L’Oréal shares were down 1 per cent in early trading on Monday, amid broader turbulence in global stock markets. The deal comes after Galderma’s investors, which also include the Abu Dhabi Investment Authority and Singapore’s GIC, took the company public in Switzerland in March.
The initial public offering for Galderma raised about SFr2.3bn ($2.7bn) at a price of SFr53 a share. Most of the proceeds from the IPO were intended to repay and refinance Galderma’s debts.
Shares in the company have since risen to about SFr67. Galderma’s market capitalisation is roughly SFr16bn.
About half of Galderma’s annual sales are in its injectable aesthetics products, according to Bernstein, with the rest derived from skincare brands such as Cetaphil and prescription drugs for skin conditions. Galderma generated more than $4bn in net sales in 2023.
Since becoming chief executive in 2021, Hieronimus has carried on the group’s appetite for acquisitions with bigger coups such as a $2.5bn deal for luxury skincare brand Aesop last year, and has said the group could do more.
Buying into the fast-growing injectables market positions L’Oréal well to benefit from the two big trends in beauty markets, medicalisation and premiumisation, said Bruno Monteyne, analyst at Bernstein. “Most of L’Oréal’s market outperformance comes from the mix being in the right place at the right time. Injectable aesthetics are the fastest growing area of beauty, hence the logic,” he said.

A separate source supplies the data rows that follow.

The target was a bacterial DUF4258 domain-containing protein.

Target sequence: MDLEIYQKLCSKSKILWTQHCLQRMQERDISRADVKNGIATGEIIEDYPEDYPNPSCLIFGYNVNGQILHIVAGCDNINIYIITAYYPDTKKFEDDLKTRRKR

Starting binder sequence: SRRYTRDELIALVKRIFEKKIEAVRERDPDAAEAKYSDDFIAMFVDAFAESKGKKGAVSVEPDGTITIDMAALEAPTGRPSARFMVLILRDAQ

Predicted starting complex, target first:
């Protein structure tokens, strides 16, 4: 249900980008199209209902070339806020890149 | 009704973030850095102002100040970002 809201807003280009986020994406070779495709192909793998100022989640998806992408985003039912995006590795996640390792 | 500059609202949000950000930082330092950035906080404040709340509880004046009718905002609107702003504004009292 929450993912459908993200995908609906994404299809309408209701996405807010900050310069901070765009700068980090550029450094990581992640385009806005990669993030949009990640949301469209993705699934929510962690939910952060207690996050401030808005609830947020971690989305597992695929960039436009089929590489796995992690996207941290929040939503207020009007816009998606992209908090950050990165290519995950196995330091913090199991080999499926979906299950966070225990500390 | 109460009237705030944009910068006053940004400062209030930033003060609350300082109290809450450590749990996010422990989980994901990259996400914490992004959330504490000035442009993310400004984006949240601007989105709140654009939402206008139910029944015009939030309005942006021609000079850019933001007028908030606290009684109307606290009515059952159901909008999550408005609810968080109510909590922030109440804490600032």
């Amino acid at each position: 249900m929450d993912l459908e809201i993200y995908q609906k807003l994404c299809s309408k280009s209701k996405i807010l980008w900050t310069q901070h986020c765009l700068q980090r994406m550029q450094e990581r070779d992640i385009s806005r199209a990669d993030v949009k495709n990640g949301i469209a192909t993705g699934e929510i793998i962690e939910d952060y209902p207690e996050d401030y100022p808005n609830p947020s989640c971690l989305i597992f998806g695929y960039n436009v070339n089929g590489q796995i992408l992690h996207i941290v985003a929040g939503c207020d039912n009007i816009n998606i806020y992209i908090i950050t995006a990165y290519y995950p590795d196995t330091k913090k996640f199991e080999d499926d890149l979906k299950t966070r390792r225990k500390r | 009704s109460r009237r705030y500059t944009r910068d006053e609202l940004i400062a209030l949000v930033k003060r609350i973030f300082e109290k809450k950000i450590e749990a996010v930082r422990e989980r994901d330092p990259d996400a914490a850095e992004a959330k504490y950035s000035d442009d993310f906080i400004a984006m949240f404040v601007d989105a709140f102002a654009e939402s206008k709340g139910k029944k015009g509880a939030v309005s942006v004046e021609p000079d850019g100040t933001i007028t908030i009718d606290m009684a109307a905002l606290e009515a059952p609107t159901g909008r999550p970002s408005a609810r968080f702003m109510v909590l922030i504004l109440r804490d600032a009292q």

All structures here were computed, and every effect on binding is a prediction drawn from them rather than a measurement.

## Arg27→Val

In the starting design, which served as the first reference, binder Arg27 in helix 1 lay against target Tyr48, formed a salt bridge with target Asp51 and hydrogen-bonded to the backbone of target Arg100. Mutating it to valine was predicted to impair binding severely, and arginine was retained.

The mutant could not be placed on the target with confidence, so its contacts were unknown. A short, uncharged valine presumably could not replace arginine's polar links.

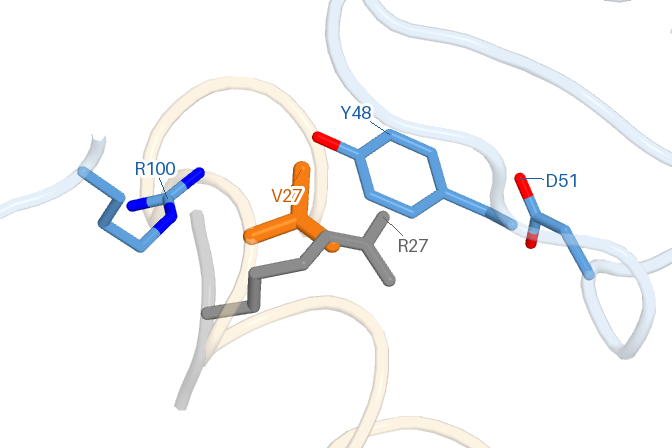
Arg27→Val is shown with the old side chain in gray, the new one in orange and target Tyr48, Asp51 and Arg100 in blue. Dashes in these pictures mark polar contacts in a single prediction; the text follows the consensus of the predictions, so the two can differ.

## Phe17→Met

L’Oréal has begun to feel the pressure from slowing demand in its key Chinese market, with sales of cosmetics and skincare products there falling in the second quarter.
In the period, its dermatological unit, home to brands often found in pharmacies such as CeraVe, la Roche-Posay and SkinCeuticals, also underperformed analysts’ expectations with slowing sales growth, after several years in which it drove earnings at the company.